The comical saga continues even though the SEC tried to get a grip on regulating the insane computers which had displayed their mad ability to disrupt the markets; and, (Gasp!) worse, to bypass regulations altogether. Heaven forefend that any computers bypass by sheer speed of intelligence the regulatory powers of congress and the SEC.

But they did.

The efforts of the SEC and the desire of congress to get a grip on the takeover of machines did little nothing to control the algorithmic market. All their attempts at regulation merely slowed them down or stopped the process for a few minutes.
Salmon and Stokes write, surely with a wry twist of humor, “That’s a tacit admission that the system has outgrown the humans that created it.”

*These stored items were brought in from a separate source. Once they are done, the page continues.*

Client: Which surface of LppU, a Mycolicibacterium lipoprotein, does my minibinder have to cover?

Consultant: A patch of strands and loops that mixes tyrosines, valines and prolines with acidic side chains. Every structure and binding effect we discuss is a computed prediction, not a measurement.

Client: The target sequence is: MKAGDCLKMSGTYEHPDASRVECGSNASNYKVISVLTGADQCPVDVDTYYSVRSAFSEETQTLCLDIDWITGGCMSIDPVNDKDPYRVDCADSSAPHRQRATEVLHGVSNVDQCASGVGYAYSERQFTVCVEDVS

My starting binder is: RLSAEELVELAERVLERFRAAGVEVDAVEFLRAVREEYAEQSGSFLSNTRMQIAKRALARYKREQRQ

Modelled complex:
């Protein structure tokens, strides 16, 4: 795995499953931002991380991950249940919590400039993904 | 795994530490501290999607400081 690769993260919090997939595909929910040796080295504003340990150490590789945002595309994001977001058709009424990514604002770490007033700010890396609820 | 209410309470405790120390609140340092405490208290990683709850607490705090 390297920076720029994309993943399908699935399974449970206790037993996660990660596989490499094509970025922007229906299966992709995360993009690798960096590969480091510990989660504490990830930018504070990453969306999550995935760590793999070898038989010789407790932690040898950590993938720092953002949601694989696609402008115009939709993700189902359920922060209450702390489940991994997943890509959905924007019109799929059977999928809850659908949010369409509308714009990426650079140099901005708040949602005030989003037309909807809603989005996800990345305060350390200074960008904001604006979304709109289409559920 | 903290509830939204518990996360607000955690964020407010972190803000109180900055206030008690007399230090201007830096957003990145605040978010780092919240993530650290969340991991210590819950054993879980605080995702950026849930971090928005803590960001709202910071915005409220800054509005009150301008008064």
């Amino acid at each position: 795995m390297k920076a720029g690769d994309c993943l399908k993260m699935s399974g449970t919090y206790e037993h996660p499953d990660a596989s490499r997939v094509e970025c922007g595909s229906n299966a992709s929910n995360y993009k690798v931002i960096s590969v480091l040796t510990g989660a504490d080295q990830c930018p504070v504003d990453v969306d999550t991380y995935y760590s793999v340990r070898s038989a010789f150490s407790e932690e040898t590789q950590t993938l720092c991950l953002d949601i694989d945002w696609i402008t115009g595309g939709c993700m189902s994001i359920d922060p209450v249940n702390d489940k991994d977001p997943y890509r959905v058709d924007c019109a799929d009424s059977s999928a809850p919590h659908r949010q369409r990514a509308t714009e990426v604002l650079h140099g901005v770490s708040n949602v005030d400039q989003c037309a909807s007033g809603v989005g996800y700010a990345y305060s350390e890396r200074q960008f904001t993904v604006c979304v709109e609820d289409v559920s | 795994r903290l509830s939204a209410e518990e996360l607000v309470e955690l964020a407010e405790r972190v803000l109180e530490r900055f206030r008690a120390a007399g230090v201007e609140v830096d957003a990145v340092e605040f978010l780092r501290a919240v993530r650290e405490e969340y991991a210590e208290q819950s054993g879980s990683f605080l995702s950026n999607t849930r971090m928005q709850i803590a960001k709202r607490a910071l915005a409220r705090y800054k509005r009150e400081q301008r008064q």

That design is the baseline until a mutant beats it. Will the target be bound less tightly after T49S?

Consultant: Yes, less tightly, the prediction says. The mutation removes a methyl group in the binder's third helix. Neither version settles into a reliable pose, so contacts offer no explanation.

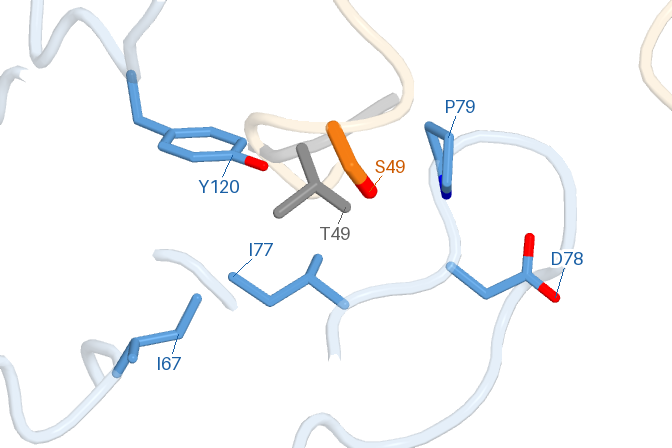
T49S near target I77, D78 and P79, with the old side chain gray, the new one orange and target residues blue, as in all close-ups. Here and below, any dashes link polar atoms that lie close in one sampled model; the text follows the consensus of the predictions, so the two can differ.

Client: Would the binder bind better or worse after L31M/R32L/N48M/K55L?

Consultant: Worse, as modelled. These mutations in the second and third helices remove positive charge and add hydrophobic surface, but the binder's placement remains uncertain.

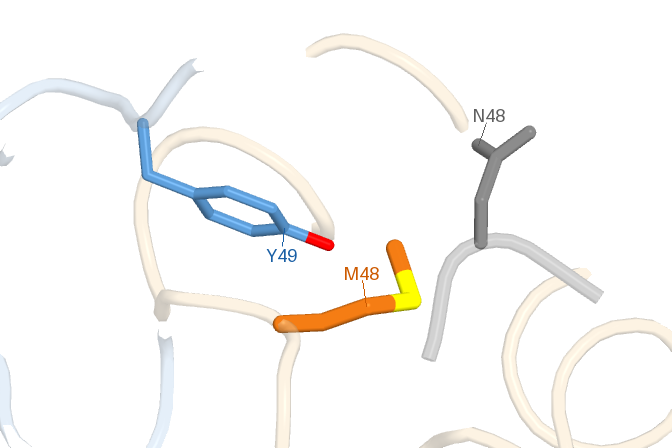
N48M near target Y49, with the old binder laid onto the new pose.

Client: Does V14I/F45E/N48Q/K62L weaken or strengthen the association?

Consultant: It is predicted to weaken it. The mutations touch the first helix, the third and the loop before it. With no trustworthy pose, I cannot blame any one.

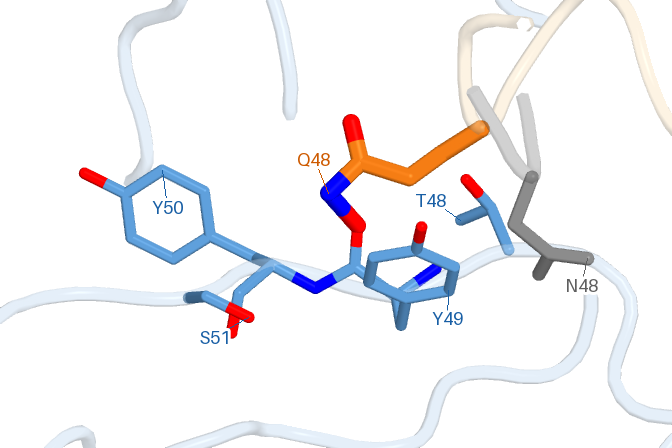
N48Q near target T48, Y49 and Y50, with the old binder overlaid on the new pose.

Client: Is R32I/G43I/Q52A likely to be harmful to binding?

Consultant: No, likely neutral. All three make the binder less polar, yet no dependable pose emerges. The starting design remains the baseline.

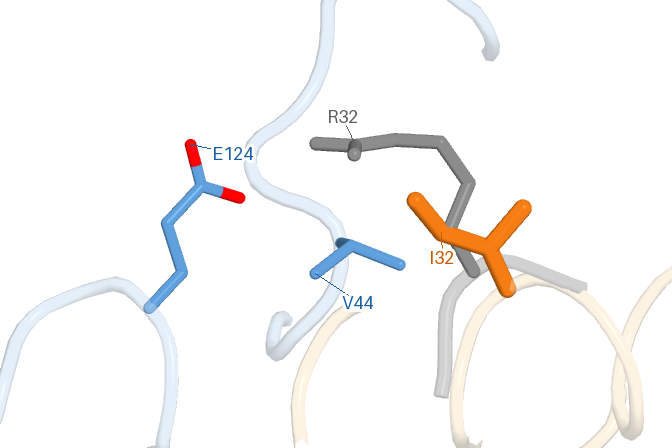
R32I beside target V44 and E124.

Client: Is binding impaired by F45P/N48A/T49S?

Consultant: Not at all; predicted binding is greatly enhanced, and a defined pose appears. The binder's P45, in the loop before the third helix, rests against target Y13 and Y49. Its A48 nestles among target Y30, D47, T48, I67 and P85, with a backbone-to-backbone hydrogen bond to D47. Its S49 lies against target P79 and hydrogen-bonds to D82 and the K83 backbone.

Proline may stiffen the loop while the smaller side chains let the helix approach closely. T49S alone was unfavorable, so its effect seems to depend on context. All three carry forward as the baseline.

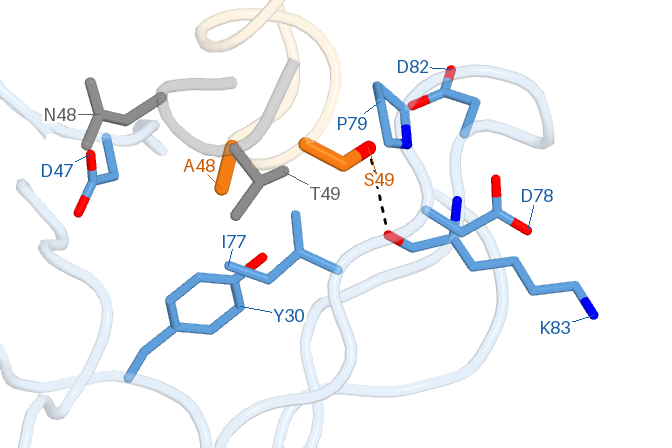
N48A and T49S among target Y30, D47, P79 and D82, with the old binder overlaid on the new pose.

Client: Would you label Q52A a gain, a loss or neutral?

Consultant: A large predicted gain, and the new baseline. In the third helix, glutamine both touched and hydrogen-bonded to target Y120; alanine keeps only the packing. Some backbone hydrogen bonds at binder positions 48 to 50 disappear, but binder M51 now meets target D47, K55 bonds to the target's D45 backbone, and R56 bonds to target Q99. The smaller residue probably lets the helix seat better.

They conclude, “For individual investors, trading with algorithms has been a boon: Today, they can buy and sell stocks much faster, cheaper, and easier than ever before. But from a systemic perspective, the stock market risks spinning out of control. Even if each individual algorithm makes perfect sense, collectively they obey an emergent logic—artificial intelligence, but not artificial human intelligence. It is, simply, alien, operating at the natural scale of silicon, not neurons and synapses. We may be able to slow it down, but we can never contain, control, or comprehend it. It’s the machines’ market now; we just trade in it.”

But perhaps there are even more arresting conclusions to be drawn; namely, that congress, which is a slow moving human institution used to (cough!) slow and methodical deliberation, will remain eternally behind and unable to regulate the momentum of computer technology, not only as it pertains to the national and global markets, but as it pertains to much else as well.

After all, who knows how many unelected Wizards of Oz are behind the innards of the computers that now control the markets of the globe?

In fact, who knows who is in control?